Ce qu’il faut avant tout comprendre c’est que rien n’est mécanique. Un problème devient public seulement si on en parle. Une explication est celle de Philippe Garraud (politiste et directeur de recherche au CNRS) : la mise à l’agenda. Cette théorie met en avant le rôle des médias dans la fabrication d’un problème. Il pense que ce sont les médias qui focalisent l’attention du public sur tel ou tel enjeu, à un instant T.
Outre les médias, quels autres acteurs entrent en jeu ?
D’autres acteurs ont effectivement un rôle à jouer. Si les médias en parlent, c’est bien parce que quelqu’un a porté leur attention sur ce problème. Ce n’est pas Thalassa (émission diffusée le 5 septembre 2016) qui a fait des boues rouges un problème public : ce sont les acteurs politiques, associatifs, voire universitaires.

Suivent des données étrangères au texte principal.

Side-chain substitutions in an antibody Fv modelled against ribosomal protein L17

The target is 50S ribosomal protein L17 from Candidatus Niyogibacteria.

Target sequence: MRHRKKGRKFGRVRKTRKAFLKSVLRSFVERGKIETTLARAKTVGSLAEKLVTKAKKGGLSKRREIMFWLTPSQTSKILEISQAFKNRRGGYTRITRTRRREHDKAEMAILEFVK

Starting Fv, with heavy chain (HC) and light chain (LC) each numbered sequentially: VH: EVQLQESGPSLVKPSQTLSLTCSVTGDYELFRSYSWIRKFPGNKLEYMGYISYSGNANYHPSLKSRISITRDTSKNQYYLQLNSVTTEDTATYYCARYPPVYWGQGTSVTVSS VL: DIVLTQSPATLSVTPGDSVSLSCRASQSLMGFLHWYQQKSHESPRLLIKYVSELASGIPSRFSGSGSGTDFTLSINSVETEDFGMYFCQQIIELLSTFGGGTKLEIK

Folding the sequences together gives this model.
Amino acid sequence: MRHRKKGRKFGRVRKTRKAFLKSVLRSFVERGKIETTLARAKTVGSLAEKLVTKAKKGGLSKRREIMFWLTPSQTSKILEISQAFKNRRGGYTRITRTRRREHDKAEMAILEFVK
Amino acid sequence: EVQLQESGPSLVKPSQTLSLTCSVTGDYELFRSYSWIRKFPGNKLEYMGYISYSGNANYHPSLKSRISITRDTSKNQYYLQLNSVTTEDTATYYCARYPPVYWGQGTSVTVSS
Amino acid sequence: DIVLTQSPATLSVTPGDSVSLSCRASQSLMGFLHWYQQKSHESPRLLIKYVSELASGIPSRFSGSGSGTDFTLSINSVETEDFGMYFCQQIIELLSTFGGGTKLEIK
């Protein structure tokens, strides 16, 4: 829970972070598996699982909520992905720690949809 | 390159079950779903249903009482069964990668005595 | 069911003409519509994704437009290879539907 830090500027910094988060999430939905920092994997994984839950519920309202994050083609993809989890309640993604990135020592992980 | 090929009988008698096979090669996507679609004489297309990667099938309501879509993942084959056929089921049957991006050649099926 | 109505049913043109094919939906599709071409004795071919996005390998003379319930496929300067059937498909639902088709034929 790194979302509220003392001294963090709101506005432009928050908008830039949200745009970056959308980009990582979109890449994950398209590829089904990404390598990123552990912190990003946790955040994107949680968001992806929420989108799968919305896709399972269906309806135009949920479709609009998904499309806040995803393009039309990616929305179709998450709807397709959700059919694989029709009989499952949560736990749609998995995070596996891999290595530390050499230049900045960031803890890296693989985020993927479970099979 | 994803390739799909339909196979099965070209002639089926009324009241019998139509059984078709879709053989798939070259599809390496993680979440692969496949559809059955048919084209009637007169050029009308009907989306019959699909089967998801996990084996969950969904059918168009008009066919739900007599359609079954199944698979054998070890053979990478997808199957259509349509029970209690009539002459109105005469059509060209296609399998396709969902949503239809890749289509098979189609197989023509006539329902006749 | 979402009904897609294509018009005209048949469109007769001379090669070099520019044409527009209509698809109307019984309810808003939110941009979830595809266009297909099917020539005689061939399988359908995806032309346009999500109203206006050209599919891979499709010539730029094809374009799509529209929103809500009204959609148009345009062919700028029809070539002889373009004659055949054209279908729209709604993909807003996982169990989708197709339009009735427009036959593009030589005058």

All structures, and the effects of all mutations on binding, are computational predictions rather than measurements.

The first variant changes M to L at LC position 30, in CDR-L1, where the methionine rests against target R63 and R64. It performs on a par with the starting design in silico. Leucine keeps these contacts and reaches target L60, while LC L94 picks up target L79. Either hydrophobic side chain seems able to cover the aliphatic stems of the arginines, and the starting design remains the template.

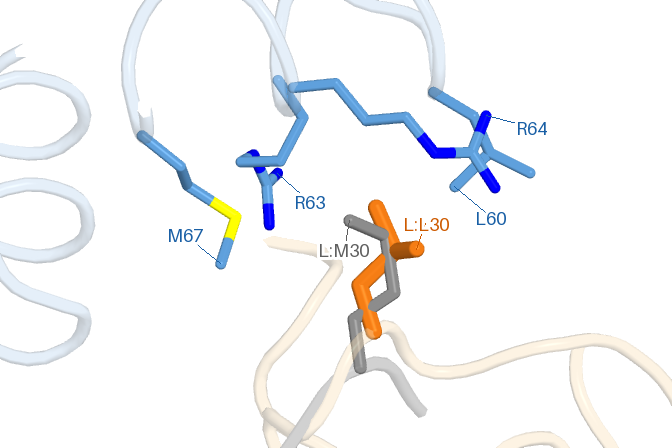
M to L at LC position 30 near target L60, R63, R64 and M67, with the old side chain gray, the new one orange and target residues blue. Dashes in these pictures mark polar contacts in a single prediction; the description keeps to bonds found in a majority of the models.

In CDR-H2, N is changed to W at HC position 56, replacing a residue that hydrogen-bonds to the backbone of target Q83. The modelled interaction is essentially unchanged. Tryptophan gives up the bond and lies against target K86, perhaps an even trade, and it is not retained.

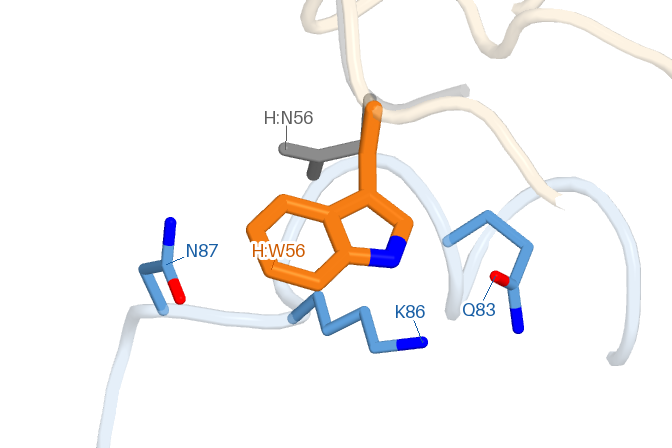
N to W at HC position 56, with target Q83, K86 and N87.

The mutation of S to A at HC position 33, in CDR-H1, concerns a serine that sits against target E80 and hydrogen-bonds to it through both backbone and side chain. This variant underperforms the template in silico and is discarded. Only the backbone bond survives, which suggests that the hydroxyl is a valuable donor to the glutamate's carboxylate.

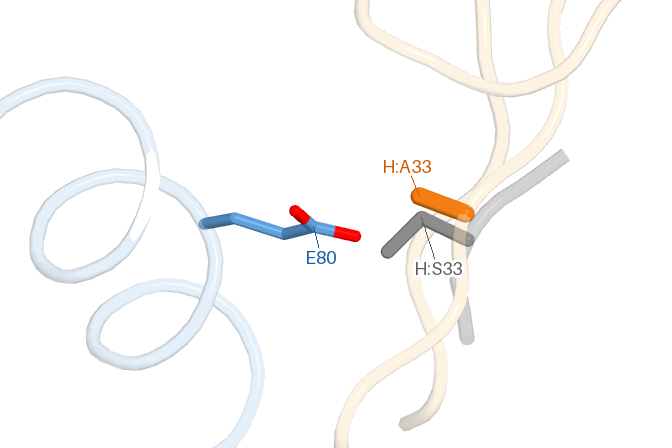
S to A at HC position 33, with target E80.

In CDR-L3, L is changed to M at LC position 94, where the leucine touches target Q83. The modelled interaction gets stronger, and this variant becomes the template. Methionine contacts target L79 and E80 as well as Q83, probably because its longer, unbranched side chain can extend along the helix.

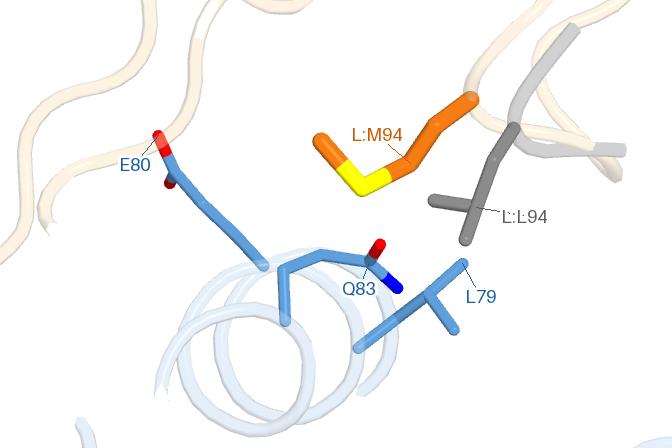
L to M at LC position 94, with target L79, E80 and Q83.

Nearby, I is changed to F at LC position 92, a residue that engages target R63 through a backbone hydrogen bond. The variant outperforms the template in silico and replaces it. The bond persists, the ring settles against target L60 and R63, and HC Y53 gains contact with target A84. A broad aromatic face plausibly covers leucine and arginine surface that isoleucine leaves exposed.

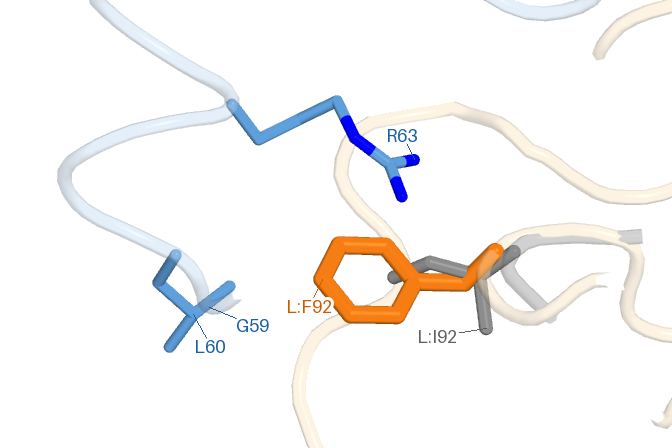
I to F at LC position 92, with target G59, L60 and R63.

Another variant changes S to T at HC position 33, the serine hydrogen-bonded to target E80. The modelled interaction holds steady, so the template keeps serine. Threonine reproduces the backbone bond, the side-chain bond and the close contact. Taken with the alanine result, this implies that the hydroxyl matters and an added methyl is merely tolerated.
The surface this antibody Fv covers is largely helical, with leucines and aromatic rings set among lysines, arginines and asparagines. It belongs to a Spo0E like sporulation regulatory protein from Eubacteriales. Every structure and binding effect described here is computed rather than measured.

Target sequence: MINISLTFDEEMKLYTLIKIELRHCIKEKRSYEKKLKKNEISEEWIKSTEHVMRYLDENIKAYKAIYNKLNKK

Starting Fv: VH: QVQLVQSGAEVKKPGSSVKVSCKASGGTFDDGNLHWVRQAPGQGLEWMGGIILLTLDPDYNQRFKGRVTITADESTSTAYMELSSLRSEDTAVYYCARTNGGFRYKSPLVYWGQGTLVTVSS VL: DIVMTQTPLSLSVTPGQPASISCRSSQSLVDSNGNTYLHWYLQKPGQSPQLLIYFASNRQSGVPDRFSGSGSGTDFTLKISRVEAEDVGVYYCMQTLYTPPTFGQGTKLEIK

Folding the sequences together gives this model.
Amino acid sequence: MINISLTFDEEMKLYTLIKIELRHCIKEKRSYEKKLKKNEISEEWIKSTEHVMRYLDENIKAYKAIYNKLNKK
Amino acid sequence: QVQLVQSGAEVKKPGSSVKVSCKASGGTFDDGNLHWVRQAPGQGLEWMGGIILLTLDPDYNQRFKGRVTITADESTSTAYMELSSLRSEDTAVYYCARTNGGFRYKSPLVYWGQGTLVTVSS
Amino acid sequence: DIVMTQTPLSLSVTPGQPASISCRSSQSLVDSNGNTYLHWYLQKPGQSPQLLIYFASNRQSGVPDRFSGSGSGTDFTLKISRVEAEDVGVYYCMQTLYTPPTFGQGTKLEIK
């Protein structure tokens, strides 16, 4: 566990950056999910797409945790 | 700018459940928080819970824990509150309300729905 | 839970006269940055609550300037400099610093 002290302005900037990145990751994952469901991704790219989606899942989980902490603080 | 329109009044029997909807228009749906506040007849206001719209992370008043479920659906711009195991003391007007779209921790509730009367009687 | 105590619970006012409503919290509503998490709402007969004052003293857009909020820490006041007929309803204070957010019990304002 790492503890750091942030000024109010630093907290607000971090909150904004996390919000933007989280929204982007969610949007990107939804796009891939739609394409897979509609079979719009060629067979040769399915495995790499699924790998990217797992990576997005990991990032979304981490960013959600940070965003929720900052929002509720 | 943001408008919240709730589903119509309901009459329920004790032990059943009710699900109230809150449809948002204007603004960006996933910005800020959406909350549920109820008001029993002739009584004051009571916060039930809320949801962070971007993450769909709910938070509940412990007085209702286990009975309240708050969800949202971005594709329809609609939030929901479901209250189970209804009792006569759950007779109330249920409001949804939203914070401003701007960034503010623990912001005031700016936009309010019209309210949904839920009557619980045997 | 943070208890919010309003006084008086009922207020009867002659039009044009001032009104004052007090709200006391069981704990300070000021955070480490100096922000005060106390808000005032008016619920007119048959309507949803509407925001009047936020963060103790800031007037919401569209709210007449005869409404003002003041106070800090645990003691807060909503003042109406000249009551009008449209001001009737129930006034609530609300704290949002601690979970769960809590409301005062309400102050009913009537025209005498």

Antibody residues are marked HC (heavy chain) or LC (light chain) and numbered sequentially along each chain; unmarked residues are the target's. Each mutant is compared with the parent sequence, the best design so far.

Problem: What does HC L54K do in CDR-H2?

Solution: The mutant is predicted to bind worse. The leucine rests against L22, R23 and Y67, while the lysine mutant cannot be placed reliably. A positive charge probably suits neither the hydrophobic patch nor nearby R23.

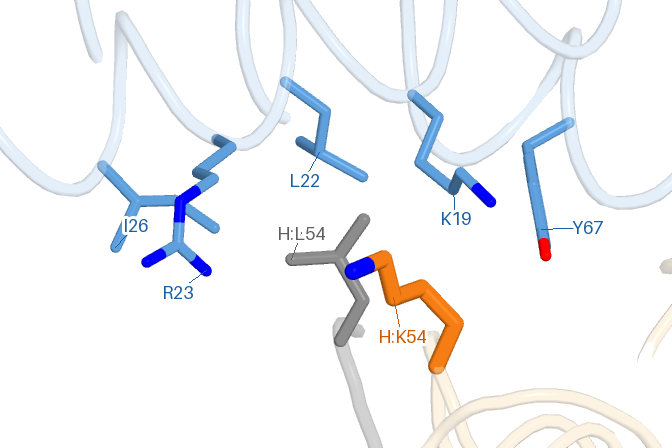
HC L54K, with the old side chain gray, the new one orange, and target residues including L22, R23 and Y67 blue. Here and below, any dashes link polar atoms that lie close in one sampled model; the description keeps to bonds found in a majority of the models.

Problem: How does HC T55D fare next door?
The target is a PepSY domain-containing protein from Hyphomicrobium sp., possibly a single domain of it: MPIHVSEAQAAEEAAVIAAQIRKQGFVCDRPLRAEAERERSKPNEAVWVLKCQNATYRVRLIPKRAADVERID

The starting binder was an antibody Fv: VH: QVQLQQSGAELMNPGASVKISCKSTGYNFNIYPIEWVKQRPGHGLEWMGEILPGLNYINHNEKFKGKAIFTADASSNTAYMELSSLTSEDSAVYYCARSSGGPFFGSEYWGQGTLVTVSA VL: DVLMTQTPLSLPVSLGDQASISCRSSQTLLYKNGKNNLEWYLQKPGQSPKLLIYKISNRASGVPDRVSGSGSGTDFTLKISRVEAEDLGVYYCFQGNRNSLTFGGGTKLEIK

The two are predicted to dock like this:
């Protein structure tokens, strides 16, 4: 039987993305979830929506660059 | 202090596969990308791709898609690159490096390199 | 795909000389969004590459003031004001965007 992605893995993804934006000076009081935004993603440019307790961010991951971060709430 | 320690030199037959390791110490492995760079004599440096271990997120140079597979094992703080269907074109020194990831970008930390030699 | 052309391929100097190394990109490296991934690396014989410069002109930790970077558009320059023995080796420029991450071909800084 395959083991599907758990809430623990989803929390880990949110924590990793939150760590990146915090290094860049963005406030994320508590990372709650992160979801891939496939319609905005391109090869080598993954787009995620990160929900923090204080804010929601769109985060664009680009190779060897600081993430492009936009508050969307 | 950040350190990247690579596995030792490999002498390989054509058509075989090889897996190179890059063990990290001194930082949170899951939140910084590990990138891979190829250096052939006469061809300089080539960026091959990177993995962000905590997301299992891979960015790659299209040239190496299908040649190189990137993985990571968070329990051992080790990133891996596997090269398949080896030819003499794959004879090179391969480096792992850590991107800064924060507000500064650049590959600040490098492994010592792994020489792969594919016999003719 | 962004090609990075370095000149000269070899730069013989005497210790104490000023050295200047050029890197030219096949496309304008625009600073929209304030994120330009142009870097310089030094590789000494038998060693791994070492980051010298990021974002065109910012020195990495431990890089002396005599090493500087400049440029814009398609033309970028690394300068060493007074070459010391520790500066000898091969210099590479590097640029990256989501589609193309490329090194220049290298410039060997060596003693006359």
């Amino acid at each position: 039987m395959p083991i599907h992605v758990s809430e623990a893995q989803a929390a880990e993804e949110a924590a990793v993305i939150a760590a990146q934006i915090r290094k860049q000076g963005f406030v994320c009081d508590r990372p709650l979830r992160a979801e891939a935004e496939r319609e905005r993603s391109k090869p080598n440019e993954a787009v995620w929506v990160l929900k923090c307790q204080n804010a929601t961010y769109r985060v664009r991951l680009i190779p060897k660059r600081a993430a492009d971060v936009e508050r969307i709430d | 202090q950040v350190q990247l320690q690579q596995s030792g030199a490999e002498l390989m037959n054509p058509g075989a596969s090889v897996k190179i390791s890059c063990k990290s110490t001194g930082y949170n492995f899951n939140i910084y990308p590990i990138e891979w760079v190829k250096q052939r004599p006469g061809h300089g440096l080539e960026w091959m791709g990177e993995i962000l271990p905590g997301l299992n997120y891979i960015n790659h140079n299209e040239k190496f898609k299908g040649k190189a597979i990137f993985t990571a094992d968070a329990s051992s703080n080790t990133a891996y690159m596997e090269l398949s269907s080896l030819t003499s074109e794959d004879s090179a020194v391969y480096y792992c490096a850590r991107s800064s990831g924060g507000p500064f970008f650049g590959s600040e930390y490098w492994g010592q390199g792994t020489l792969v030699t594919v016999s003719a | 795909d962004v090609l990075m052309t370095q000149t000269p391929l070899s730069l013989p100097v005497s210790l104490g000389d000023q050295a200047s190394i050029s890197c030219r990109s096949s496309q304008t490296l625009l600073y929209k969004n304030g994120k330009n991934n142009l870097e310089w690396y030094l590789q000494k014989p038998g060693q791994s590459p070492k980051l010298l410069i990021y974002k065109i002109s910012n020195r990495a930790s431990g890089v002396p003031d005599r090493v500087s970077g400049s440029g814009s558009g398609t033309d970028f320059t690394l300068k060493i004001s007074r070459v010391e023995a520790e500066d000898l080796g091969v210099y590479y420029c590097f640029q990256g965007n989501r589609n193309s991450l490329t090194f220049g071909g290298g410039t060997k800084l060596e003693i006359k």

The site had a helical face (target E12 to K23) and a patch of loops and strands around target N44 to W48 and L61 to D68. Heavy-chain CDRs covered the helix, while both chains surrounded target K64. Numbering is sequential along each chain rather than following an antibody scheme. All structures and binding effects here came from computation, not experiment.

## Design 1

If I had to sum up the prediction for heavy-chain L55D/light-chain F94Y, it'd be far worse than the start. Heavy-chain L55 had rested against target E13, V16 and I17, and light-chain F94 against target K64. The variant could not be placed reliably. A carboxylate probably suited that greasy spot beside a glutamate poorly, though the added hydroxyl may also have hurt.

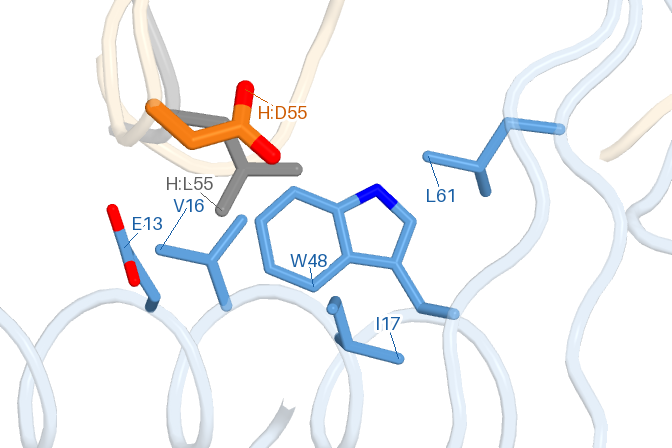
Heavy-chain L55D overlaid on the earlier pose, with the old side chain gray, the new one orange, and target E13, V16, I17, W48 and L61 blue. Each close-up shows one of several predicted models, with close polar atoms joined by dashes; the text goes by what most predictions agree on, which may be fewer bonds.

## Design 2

Dans quelle mesure ont-ils contribué à cette fabrication ?
Ségolène Royal et Manuel Valls, en tant qu’acteurs politiques nationaux, ont alimenté le débat sur la question. Leur opposition reflète deux choses : les luttes politiques internes au PS notamment en vue des élections, et leur position respective au gouvernement ; en tant que ministre de l’Écologie pour Royal qui se pose en défenseure des intérêts environnementaux, et en tant que Premier ministre pour Manuel Valls qui veille à protéger les emplois et à éviter une augmentation du chômage.
Les acteurs associatifs locaux (voir « Acteurs de la controverse ») ont également pu, à travers leur mobilisation, déclencher le traitement médiatique.
L’expertise enfin, via la publication d’un rapport par exemple, peut constituer dans certains cas un facteur de mise à l’agenda. Il faut donc aussi bien faire attention à ce qui a précédé la médiatisation qu’à la médiatisation elle-même.